Ten years later, I still don’t quite know what he meant. Maybe it was his way of calling me basic. Maybe it was a language barrier thing. Or maybe there really is a certain type of girl who loves Murakami’s world. Either way, I don’t mind carrying that label. Haruki Murakami’s stories showed me a new way of writing. They introduced me to magical realism and they made me long for a city 7,000 miles away.
This year, I’ll return to Murakami again by diving into his latest release, The City and Its Uncertain Walls. I imagine it will feel a bit like coming home.
In the spring of her twenty-second year, Sumire fell in love for the first time in her life. An intense love, a veritable tornado sweeping across the plains-flattening everything in its path, tossing things up in the air, ripping them to shreds, crushing them to bits.
- Sputnik Sweetheart by Haruki Murakami
If you want to start reading Haruki Murakami
Begin here:
Norwegian Wood
Toru Watanabe looks back on his youth in Tokyo, where he becomes emotionally entangled with Naoko, the fragile girlfriend of his late best friend, and Midori, a lively and independent classmate. As he moves between them, he is forced to confront grief, mental illness, and the uncertainty of growing up.
Sputnik Sweetheart
K., a young teacher, is in love with his friend Sumire, an aspiring writer who becomes fascinated with an older woman named Miu. When Sumire disappears on a small Greek island, K. is drawn into the mystery, uncovering strange details that blur the line between reality and something more elusive.
Colorless Tsukuru Tazaki and His Years of Pilgrimage
Tsukuru Tazaki is suddenly cut off by his close group of friends without explanation during his youth. Years later, still haunted by their rejection, he sets out to find each of them and uncover what really happened, retracing the past to understand his place in it.
After Dark
Over the course of a single night in Tokyo, Mari meets a series of strangers, including a jazz musician and a former wrestler, while her sister lies in an unexplained deep sleep. Their stories unfold in parallel, connected by the quiet, uncanny atmosphere of the city after midnight.
If you want to fully dive in:
Kafka on the Shore
Kafka Tamura runs away from home to escape a dark prophecy, while an elderly man named Nakata, who can talk to cats, searches for a missing one. Their paths unfold in alternating chapters, gradually intertwining in a world where memory, fate, and the supernatural collide.

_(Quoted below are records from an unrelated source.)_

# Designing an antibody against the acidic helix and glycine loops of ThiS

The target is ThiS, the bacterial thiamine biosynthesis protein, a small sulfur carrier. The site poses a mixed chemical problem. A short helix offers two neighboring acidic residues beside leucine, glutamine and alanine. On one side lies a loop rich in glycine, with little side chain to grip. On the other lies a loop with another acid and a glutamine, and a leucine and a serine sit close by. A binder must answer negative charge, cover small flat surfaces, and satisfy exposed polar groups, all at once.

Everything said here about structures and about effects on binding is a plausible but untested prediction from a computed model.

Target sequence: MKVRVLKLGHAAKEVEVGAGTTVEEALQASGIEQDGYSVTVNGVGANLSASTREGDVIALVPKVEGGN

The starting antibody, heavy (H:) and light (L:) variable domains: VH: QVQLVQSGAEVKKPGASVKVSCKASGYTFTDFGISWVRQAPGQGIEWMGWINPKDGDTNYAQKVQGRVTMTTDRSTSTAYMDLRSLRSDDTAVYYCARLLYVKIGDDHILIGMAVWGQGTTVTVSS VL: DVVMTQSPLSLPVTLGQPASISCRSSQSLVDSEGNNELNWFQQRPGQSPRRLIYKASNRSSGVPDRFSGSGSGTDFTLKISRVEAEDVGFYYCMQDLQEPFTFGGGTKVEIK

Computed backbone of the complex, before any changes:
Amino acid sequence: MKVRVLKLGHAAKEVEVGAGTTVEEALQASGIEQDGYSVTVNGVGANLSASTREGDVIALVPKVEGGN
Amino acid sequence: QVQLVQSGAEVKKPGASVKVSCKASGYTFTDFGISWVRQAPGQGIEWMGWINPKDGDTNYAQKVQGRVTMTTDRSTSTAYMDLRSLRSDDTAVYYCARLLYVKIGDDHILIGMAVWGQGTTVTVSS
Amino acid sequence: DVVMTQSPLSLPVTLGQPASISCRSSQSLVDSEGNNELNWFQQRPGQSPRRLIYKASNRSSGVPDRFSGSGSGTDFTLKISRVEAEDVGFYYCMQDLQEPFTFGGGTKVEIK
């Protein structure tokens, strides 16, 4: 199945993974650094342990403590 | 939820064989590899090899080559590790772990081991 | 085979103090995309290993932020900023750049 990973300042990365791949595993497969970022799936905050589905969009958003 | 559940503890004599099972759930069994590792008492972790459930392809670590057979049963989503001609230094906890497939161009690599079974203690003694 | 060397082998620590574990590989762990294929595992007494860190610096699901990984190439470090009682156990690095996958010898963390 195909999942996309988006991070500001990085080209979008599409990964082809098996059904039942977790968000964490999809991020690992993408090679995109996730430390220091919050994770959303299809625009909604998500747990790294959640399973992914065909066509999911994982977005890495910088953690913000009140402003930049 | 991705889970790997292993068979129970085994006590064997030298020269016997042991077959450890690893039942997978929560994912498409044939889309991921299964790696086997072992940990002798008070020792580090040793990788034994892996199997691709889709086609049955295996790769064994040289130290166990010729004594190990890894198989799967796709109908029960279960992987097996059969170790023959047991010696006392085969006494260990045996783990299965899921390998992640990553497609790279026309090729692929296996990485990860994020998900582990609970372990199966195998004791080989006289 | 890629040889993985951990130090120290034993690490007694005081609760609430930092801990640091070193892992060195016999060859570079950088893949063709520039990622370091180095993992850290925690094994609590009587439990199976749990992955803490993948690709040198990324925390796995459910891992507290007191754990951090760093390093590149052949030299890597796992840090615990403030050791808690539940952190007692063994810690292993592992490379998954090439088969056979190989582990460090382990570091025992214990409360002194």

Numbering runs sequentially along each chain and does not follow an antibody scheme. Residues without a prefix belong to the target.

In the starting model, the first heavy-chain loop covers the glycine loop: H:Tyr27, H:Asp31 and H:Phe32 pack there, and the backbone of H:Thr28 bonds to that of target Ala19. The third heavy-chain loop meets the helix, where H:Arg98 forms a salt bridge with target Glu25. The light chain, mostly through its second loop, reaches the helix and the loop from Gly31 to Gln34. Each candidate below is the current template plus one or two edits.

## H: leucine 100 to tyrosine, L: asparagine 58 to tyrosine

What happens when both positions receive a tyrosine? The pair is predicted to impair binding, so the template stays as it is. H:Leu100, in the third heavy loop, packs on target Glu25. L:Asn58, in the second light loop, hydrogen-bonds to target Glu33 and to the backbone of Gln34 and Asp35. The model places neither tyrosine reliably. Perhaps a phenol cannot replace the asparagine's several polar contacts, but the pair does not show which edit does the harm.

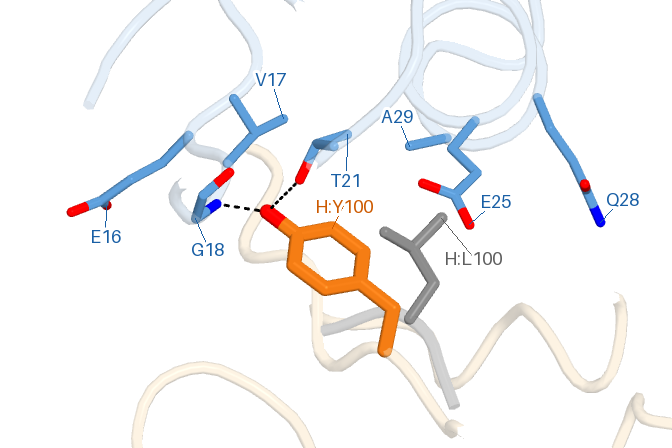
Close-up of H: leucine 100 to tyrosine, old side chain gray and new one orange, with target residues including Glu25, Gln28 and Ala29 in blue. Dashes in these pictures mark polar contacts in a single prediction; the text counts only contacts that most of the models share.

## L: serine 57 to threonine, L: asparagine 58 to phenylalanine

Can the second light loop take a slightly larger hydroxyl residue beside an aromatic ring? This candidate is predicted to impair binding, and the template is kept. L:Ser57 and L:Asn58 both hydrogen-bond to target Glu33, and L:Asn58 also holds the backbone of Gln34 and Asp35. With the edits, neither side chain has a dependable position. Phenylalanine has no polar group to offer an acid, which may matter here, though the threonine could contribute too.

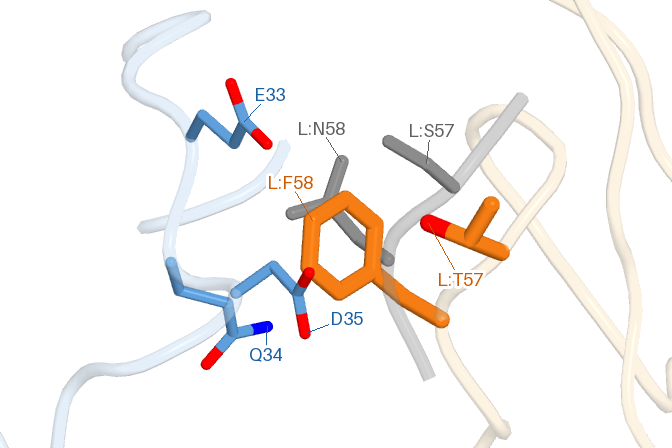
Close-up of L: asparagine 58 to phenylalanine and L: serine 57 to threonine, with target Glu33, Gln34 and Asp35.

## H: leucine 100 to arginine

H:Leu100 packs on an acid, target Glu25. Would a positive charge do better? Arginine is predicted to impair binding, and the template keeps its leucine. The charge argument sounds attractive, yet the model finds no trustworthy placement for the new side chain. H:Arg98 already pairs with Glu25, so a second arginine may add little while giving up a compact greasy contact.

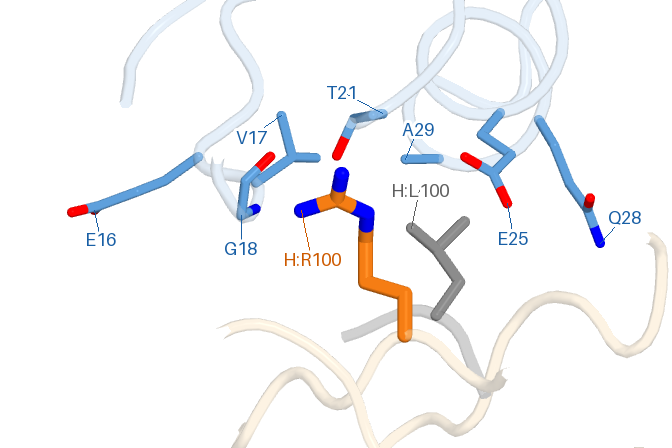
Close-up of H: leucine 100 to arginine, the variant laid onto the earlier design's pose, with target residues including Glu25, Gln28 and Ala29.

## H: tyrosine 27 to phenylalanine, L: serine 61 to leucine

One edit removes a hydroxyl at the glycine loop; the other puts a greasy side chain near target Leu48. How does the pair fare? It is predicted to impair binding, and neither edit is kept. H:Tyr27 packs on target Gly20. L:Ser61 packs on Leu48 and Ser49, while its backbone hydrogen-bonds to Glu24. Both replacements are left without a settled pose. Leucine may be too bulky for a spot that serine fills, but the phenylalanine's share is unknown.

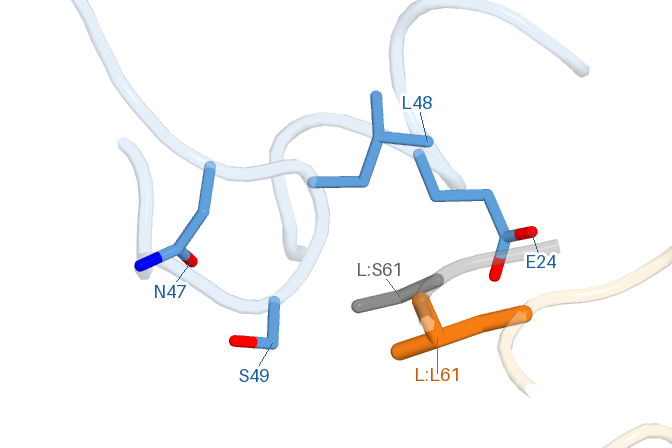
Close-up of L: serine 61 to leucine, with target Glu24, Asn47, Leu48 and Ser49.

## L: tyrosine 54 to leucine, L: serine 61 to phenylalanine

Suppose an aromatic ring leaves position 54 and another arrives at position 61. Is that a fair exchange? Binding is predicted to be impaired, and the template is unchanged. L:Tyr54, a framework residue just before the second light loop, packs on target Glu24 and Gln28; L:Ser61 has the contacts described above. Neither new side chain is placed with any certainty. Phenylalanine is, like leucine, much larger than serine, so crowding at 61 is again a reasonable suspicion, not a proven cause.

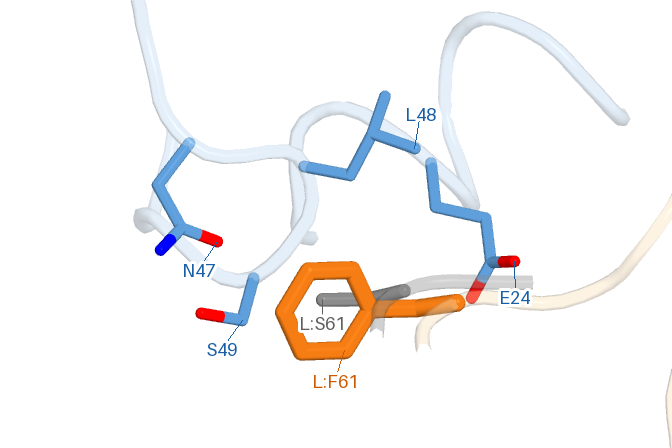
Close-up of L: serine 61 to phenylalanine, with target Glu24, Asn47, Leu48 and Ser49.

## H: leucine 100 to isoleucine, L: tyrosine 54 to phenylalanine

The Wind-Up Bird Chronicle
When Toru Okada’s cat goes missing, followed by his wife, he begins a strange search that leads him into abandoned houses, dry wells, and encounters with deeply unsettling people. As he digs deeper, his personal story becomes entangled with hidden histories and wartime memories.
1Q84
Aomame, an assassin, and Tengo, a writer, find themselves in a slightly altered version of Tokyo where two moons hang in the sky. As their separate lives unfold, both become entangled in a mysterious cult and a strange manuscript, moving toward a connection that seems destined yet uncertain.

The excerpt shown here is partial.